§ Task brief
Only lines containing the string "binder" belong in the answer; find them in the records and copy them.

(Excerpts from a dataset)
........

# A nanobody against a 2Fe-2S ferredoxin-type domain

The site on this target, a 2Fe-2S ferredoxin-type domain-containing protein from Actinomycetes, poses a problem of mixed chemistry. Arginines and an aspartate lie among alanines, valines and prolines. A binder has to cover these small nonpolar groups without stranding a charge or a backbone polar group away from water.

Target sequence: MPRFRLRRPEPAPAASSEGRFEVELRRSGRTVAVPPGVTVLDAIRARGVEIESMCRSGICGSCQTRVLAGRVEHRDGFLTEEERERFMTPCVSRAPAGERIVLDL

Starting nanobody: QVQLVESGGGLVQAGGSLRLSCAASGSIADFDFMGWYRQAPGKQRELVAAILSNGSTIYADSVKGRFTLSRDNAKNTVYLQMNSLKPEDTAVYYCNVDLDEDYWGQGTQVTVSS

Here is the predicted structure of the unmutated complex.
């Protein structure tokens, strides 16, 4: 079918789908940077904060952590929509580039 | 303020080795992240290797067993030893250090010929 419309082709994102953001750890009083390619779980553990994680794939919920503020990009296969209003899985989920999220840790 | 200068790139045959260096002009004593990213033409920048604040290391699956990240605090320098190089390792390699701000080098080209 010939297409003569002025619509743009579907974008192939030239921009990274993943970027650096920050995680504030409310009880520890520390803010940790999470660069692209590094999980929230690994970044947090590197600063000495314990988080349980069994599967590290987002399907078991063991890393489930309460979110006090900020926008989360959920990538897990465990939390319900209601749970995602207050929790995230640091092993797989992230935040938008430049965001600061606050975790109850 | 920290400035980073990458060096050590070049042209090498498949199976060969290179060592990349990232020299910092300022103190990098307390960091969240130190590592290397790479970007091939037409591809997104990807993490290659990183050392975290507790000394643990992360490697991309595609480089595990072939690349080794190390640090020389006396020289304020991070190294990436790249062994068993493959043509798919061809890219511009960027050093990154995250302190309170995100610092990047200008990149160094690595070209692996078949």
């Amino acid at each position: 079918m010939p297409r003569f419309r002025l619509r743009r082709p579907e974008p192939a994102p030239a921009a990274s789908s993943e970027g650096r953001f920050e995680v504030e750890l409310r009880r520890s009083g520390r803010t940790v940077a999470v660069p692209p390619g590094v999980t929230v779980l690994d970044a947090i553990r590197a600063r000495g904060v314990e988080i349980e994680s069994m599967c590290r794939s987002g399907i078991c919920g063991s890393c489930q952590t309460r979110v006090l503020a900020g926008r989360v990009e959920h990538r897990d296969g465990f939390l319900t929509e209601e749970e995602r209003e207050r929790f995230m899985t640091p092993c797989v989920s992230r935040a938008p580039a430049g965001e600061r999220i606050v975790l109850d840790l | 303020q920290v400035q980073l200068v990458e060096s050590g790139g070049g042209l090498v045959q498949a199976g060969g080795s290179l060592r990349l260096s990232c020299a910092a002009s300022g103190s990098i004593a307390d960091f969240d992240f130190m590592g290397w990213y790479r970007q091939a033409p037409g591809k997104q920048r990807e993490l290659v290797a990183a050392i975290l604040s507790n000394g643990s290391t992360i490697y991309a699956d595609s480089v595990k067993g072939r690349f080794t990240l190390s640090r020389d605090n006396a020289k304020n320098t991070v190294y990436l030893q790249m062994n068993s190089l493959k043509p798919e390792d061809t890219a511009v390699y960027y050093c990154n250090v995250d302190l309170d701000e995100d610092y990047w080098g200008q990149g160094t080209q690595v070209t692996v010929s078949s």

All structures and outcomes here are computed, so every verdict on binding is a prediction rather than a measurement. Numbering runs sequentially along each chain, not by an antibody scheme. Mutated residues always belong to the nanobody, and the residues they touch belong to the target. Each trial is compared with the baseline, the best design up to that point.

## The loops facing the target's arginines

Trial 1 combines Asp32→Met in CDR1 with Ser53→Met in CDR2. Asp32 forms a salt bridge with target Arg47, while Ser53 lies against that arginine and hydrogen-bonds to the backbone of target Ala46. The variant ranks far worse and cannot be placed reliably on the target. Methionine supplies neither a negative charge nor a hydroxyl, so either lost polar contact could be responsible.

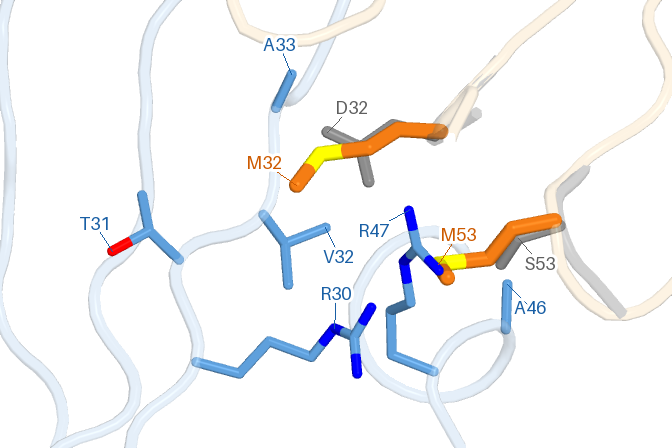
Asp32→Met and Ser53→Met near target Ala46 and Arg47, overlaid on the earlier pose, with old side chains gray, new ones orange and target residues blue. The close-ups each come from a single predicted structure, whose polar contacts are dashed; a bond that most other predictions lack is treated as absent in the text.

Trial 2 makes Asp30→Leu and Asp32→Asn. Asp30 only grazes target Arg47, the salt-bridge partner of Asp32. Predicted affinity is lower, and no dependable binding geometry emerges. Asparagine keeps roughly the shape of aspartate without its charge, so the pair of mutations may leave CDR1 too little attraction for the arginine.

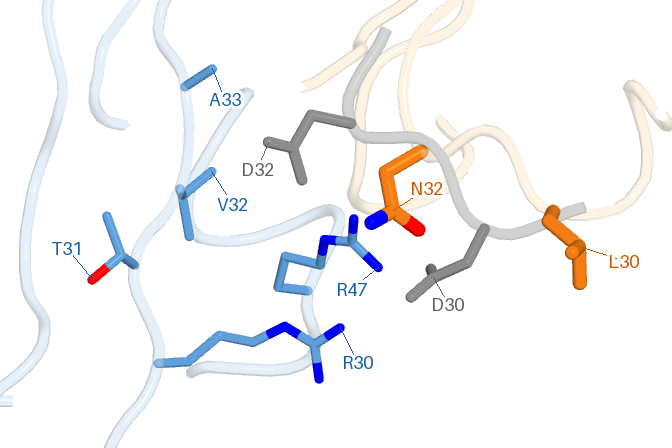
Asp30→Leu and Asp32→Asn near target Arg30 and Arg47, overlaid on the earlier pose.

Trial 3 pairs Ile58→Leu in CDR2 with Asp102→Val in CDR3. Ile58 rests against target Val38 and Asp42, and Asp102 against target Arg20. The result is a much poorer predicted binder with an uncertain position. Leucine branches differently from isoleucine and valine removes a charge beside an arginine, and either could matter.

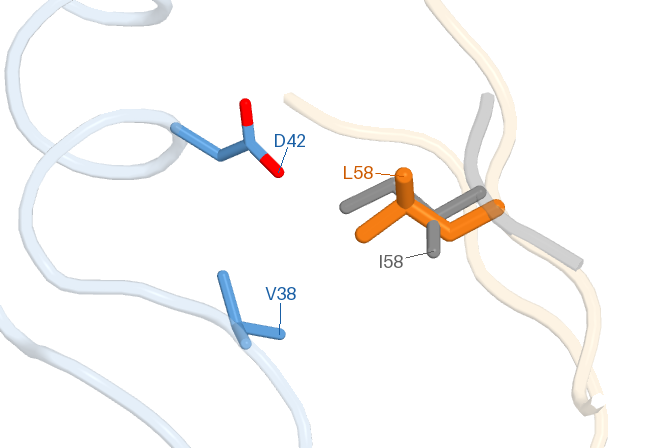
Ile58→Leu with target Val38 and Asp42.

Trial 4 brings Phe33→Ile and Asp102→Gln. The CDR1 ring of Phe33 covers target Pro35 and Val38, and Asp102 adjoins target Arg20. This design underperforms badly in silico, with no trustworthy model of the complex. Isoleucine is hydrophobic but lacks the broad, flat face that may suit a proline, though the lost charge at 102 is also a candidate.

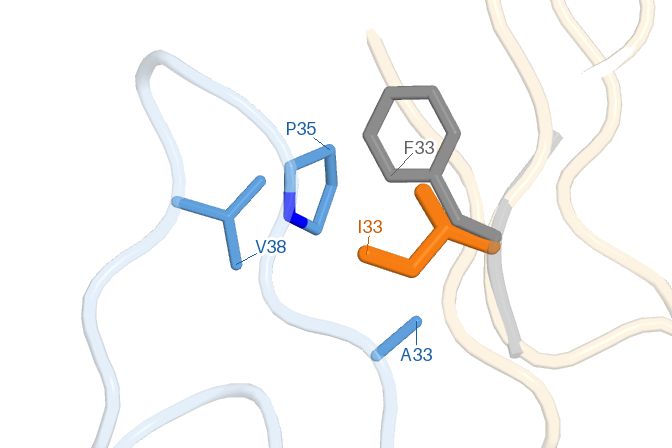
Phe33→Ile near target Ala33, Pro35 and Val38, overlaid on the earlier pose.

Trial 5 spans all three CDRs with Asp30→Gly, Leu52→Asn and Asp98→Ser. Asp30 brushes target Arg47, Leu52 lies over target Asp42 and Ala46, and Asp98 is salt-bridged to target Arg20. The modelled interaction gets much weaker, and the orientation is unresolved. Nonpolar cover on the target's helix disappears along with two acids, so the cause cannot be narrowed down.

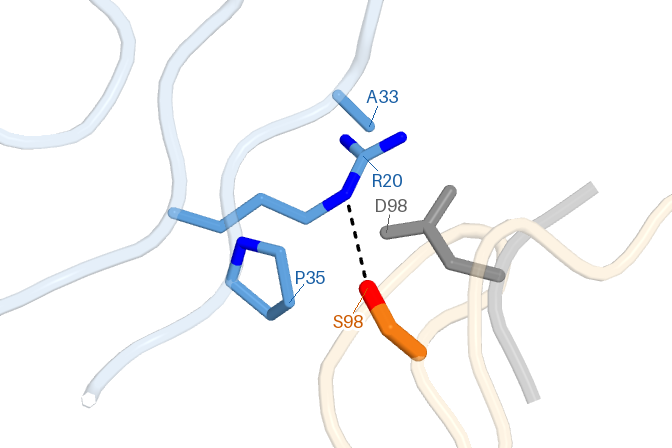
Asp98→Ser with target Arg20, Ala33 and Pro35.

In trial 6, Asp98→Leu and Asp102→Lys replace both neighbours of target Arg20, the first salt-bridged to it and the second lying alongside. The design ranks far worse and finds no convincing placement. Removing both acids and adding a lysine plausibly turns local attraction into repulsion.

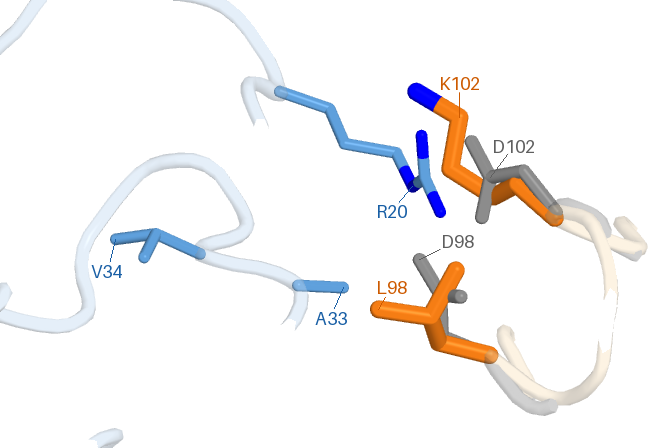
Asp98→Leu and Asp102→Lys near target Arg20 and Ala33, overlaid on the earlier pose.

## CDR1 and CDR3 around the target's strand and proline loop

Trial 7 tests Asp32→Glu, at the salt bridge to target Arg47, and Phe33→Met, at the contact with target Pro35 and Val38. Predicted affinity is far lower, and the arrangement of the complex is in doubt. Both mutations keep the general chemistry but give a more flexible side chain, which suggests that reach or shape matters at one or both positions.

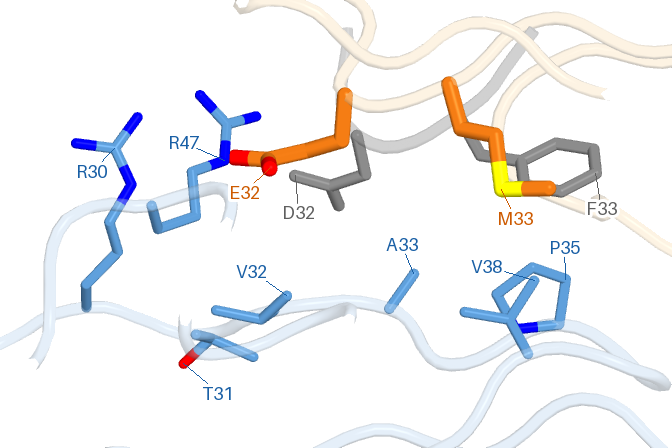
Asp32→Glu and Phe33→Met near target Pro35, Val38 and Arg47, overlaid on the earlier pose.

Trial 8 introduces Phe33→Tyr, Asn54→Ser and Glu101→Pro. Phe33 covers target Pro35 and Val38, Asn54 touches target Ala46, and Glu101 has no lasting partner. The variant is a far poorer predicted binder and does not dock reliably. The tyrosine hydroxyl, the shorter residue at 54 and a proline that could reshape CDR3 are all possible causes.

........

§ Written solution
The site on this target, a 2Fe-2S ferredoxin-type domain-containing protein from Actinomycetes, poses a problem of mixed chemistry. Arginines and an aspartate lie among alanines, valines and prolines. A binder has to cover these small nonpolar groups without stranding a charge or a backbone polar group away from water.
Trial 3 pairs Ile58→Leu in CDR2 with Asp102→Val in CDR3. Ile58 rests against target Val38 and Asp42, and Asp102 against target Arg20. The result is a much poorer predicted binder with an uncertain position. Leucine branches differently from isoleucine and valine removes a charge beside an arginine, and either could matter.
Trial 8 introduces Phe33→Tyr, Asn54→Ser and Glu101→Pro. Phe33 covers target Pro35 and Val38, Asn54 touches target Ala46, and Glu101 has no lasting partner. The variant is a far poorer predicted binder and does not dock reliably. The tyrosine hydroxyl, the shorter residue at 54 and a proline that could reshape CDR3 are all possible causes.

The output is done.